Problem description:
Please tally how many lines of the material below include the word "Repeated", giving only the number.
┌──
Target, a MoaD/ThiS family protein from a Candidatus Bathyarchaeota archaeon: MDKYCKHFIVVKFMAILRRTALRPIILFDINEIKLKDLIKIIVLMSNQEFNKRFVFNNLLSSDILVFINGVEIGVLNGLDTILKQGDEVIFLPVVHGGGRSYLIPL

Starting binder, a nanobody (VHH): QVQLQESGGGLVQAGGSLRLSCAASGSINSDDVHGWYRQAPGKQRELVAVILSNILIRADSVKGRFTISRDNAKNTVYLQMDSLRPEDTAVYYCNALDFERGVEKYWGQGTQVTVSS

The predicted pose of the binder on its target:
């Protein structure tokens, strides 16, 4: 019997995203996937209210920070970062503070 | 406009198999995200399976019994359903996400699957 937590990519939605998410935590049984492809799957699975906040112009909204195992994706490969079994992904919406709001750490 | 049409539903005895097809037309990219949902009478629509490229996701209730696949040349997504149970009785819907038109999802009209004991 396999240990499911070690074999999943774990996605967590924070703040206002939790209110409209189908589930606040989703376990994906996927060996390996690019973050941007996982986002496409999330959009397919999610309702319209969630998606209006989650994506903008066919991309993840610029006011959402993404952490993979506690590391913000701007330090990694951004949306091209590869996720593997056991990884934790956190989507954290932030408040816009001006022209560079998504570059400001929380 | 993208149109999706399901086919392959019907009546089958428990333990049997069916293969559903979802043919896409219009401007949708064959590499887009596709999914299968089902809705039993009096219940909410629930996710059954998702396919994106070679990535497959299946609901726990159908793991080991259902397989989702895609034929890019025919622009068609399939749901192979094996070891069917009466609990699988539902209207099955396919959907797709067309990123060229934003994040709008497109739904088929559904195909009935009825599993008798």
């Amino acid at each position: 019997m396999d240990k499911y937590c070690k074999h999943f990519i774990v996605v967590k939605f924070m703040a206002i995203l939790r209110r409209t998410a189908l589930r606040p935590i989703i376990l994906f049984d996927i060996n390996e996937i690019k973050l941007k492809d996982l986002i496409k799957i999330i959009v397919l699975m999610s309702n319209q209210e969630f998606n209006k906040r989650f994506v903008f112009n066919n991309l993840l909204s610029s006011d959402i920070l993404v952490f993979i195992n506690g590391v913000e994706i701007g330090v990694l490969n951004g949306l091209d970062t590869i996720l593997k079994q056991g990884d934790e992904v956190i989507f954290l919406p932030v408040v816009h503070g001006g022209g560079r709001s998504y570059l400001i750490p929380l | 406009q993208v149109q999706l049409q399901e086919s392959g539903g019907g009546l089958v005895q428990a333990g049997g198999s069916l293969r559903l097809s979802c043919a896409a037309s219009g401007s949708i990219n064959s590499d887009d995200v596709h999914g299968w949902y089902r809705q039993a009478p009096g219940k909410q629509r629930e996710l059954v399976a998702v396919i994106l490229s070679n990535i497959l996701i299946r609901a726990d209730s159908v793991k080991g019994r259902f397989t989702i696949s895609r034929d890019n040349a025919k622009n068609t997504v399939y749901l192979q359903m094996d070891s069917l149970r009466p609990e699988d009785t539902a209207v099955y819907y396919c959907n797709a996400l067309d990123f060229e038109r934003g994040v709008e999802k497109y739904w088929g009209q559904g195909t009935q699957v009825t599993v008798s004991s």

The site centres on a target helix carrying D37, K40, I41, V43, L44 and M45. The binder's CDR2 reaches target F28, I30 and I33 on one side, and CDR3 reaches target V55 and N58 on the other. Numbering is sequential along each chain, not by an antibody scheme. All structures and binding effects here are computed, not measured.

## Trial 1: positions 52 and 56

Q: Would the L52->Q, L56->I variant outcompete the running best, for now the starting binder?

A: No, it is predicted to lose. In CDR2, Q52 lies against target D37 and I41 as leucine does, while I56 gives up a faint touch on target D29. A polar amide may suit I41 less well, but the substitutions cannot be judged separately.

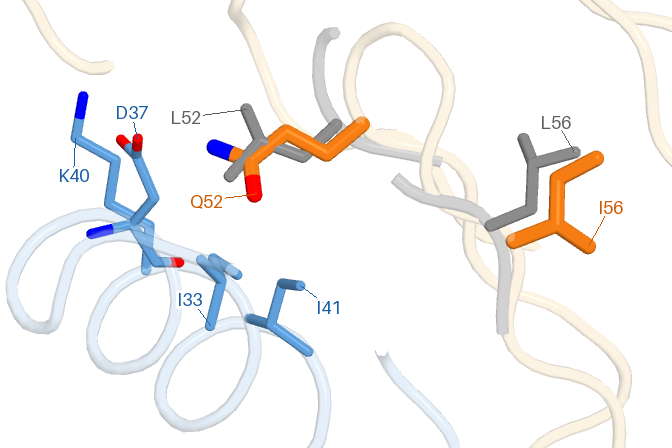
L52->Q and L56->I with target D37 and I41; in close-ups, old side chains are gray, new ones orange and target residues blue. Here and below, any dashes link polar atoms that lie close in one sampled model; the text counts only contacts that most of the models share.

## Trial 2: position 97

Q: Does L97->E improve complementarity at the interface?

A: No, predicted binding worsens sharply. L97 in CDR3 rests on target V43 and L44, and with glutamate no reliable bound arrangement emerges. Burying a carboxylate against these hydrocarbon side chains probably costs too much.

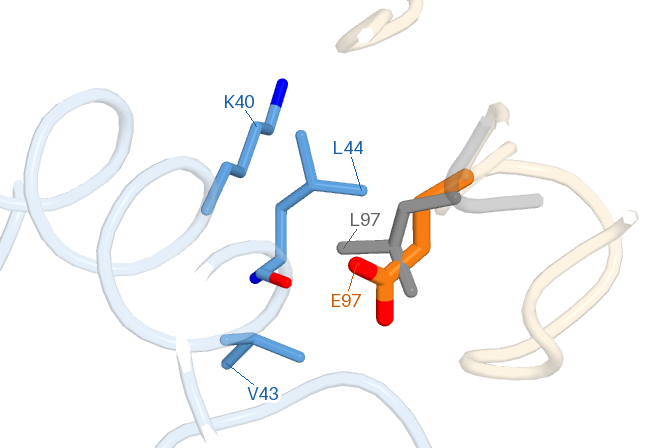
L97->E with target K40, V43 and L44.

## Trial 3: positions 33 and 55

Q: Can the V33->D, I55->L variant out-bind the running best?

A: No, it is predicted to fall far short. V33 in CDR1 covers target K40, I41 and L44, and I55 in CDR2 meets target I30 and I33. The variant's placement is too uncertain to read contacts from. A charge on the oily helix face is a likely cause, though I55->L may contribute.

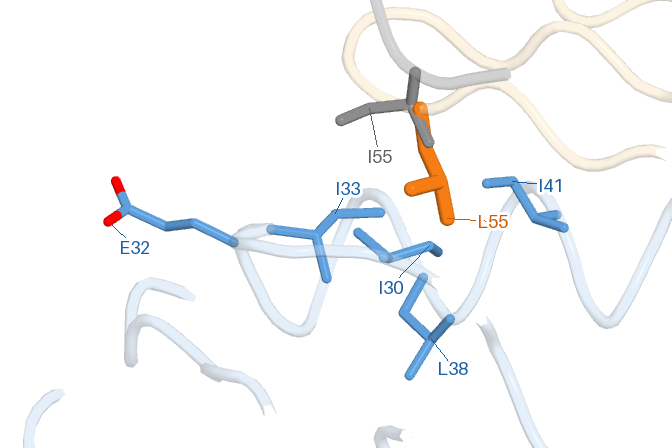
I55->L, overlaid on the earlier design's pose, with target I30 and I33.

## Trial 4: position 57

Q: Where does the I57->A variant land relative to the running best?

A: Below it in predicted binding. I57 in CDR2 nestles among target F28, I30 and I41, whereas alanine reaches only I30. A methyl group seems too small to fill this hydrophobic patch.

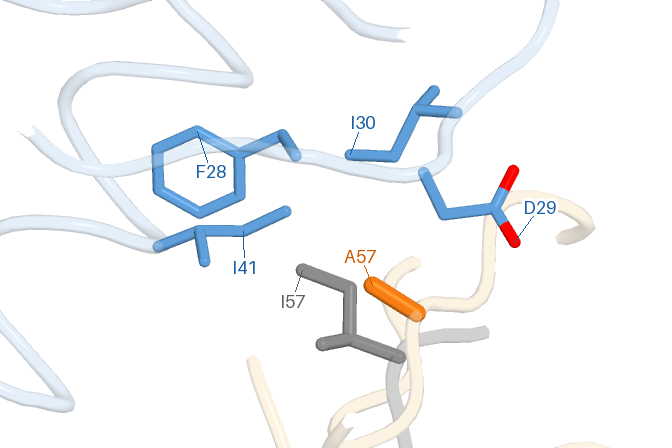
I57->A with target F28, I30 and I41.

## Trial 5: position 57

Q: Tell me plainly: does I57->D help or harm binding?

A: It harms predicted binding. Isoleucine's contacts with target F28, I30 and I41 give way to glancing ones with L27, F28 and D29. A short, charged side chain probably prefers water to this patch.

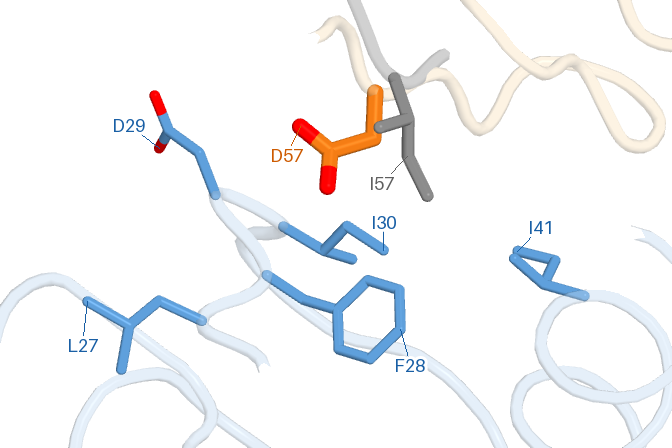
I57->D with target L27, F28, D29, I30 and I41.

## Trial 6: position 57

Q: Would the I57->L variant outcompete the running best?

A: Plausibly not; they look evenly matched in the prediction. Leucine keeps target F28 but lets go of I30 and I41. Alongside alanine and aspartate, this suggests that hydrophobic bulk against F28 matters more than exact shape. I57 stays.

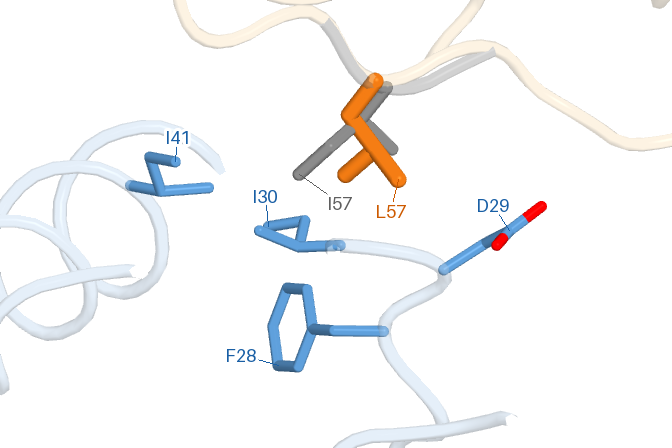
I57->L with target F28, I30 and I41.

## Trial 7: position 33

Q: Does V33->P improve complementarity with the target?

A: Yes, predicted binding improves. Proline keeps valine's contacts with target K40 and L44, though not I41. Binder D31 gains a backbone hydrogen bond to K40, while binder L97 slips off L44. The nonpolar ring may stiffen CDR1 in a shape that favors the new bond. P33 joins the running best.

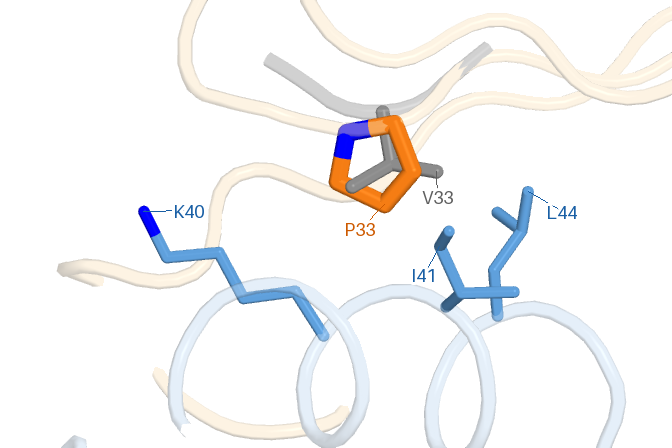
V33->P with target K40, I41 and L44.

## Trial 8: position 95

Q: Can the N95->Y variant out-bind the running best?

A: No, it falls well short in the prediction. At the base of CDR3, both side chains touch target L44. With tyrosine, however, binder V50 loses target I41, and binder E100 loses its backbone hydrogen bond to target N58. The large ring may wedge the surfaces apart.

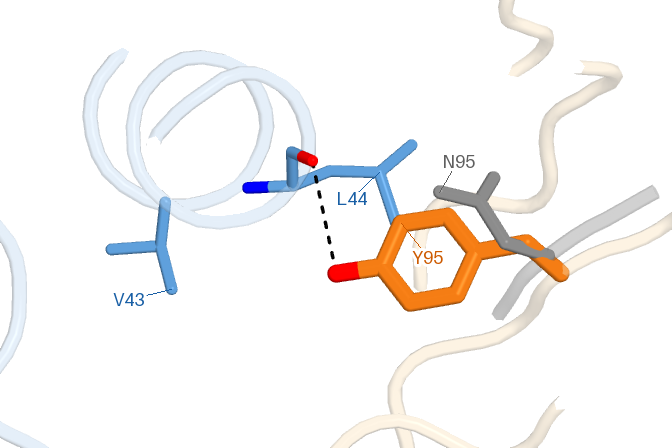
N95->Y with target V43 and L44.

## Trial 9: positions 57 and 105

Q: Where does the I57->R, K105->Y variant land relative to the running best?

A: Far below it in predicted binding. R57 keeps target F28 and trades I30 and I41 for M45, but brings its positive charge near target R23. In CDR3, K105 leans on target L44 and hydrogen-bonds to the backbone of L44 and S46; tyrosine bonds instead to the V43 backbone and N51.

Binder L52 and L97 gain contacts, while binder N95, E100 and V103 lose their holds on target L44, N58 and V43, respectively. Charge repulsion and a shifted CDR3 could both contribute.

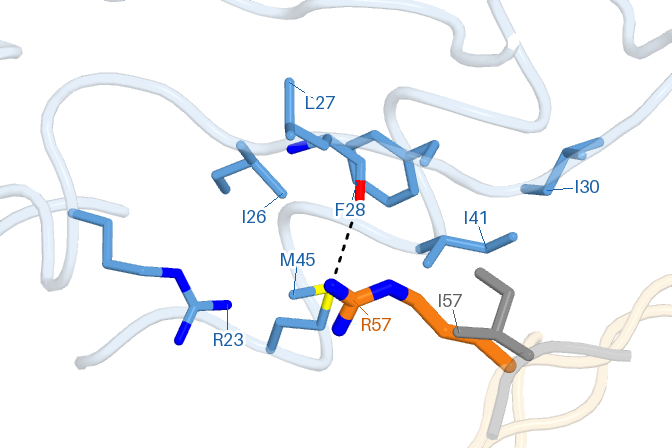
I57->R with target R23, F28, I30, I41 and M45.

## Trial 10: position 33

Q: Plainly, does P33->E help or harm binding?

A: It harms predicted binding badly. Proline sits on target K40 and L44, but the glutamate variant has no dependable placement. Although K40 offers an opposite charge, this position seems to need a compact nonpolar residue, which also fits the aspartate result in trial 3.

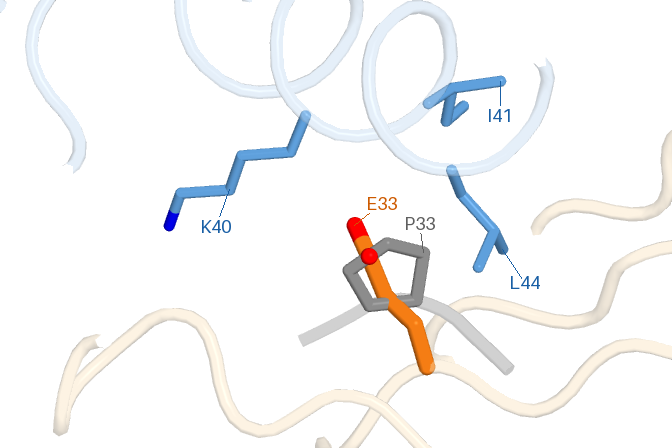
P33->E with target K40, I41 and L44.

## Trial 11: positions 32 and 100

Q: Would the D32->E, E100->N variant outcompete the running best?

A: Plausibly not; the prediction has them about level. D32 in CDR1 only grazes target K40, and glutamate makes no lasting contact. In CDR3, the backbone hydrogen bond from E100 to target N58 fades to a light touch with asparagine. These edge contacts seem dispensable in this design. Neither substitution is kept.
└──
┌──
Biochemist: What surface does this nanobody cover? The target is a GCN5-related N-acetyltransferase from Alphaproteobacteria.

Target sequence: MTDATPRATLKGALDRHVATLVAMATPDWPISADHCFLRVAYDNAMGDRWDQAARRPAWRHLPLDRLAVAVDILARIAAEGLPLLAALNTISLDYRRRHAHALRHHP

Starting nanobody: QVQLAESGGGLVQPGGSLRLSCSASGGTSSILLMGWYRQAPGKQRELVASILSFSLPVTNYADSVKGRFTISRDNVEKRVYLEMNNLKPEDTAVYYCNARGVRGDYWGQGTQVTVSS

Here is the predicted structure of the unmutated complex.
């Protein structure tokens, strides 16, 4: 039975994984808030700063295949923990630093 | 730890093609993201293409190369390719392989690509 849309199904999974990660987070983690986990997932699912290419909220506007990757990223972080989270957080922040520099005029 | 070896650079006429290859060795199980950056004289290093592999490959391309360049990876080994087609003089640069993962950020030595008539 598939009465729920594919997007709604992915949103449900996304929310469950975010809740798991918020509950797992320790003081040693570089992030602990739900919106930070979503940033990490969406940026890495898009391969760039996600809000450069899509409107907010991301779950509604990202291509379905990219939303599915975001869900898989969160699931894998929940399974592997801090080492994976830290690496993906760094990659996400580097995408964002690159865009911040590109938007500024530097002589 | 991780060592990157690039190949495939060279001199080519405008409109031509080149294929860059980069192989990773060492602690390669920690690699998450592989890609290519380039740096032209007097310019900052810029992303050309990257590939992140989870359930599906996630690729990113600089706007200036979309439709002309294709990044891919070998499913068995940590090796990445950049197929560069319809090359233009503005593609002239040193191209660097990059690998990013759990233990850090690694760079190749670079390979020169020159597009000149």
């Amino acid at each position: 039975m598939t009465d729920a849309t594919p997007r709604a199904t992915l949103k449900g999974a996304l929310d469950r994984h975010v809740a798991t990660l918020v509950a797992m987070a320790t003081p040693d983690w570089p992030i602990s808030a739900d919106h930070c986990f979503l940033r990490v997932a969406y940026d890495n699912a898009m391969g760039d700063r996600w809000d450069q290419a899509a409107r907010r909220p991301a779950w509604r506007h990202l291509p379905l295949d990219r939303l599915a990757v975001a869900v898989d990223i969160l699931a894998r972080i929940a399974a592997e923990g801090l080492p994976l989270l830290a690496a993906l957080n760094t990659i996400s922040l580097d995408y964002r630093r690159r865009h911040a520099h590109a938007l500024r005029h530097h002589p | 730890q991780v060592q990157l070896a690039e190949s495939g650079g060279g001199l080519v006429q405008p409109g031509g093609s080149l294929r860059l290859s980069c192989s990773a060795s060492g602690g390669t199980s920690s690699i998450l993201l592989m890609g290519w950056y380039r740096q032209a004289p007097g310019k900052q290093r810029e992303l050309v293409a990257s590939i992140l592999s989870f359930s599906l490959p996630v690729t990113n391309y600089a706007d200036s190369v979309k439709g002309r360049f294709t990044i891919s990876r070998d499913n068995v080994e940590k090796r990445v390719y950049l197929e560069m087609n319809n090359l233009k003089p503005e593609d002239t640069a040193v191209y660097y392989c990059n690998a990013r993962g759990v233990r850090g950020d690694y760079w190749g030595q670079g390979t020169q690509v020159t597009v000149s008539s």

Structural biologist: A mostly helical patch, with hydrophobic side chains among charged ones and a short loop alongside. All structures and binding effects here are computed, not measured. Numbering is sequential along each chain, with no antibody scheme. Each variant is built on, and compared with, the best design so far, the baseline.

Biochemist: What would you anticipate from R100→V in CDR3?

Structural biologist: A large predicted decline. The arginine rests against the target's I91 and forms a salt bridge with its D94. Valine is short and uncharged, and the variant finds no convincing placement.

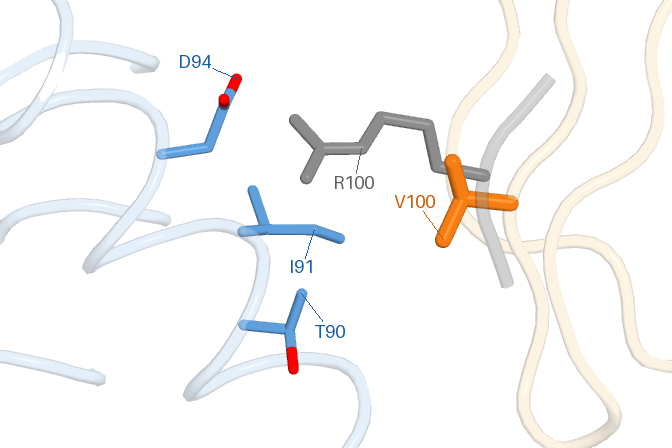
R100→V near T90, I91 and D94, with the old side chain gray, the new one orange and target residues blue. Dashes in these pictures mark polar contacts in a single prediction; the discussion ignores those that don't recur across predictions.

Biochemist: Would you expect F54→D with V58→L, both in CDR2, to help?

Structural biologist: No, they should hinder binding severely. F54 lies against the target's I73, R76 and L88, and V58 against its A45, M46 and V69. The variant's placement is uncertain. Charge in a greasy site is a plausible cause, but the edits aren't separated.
└──
┌──
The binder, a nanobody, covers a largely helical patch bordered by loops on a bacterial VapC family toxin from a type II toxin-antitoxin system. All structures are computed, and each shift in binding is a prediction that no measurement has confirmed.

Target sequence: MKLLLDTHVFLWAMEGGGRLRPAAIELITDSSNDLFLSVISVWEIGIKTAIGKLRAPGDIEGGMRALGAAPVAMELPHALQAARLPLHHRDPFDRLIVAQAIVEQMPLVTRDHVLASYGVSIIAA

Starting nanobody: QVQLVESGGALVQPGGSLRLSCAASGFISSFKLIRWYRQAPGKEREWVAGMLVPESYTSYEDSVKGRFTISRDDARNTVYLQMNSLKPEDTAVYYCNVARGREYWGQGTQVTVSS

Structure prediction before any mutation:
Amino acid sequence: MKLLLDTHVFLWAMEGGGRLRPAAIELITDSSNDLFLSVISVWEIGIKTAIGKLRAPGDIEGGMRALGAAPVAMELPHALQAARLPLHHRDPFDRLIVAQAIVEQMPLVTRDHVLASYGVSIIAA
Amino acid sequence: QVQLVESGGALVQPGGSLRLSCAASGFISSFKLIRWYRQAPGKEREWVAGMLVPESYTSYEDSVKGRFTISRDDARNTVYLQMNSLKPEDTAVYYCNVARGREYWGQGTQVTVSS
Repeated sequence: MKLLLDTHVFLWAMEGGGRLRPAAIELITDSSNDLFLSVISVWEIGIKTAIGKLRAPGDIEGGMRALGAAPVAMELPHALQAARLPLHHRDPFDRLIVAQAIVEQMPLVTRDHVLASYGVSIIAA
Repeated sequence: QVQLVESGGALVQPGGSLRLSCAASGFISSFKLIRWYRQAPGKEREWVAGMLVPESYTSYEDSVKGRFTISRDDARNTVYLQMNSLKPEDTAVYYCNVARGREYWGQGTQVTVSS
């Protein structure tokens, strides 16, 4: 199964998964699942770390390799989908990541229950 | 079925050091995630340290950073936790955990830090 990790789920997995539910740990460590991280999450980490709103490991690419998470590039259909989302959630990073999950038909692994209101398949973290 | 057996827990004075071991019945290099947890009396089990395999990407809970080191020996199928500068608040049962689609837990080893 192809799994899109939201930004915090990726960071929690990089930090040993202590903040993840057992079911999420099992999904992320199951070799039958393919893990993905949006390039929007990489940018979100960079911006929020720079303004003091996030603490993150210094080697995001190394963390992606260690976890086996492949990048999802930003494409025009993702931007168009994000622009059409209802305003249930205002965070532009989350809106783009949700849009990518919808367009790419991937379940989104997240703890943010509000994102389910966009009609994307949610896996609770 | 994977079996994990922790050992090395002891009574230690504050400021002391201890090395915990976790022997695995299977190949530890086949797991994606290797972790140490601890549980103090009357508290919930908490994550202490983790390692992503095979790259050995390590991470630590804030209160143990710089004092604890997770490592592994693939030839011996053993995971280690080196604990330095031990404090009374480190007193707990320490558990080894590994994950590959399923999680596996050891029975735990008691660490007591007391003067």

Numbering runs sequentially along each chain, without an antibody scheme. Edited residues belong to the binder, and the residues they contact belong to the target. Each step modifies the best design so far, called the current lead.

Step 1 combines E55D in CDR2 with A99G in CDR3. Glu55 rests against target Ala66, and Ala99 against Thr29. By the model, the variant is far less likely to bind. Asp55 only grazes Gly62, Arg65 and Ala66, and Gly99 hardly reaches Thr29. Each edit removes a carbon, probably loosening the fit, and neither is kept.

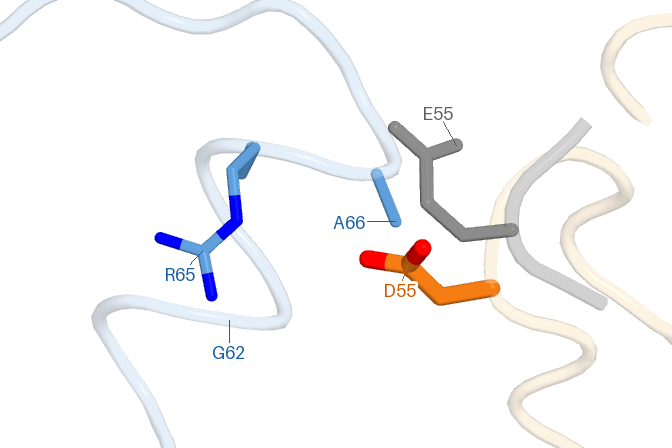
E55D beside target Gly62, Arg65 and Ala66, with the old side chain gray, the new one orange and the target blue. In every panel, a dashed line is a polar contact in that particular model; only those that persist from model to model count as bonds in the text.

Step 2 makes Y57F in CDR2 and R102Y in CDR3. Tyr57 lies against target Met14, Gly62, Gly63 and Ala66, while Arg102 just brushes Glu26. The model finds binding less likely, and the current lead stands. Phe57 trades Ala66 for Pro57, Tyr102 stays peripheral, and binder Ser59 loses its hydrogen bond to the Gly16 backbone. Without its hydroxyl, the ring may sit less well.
└──
Task result:
2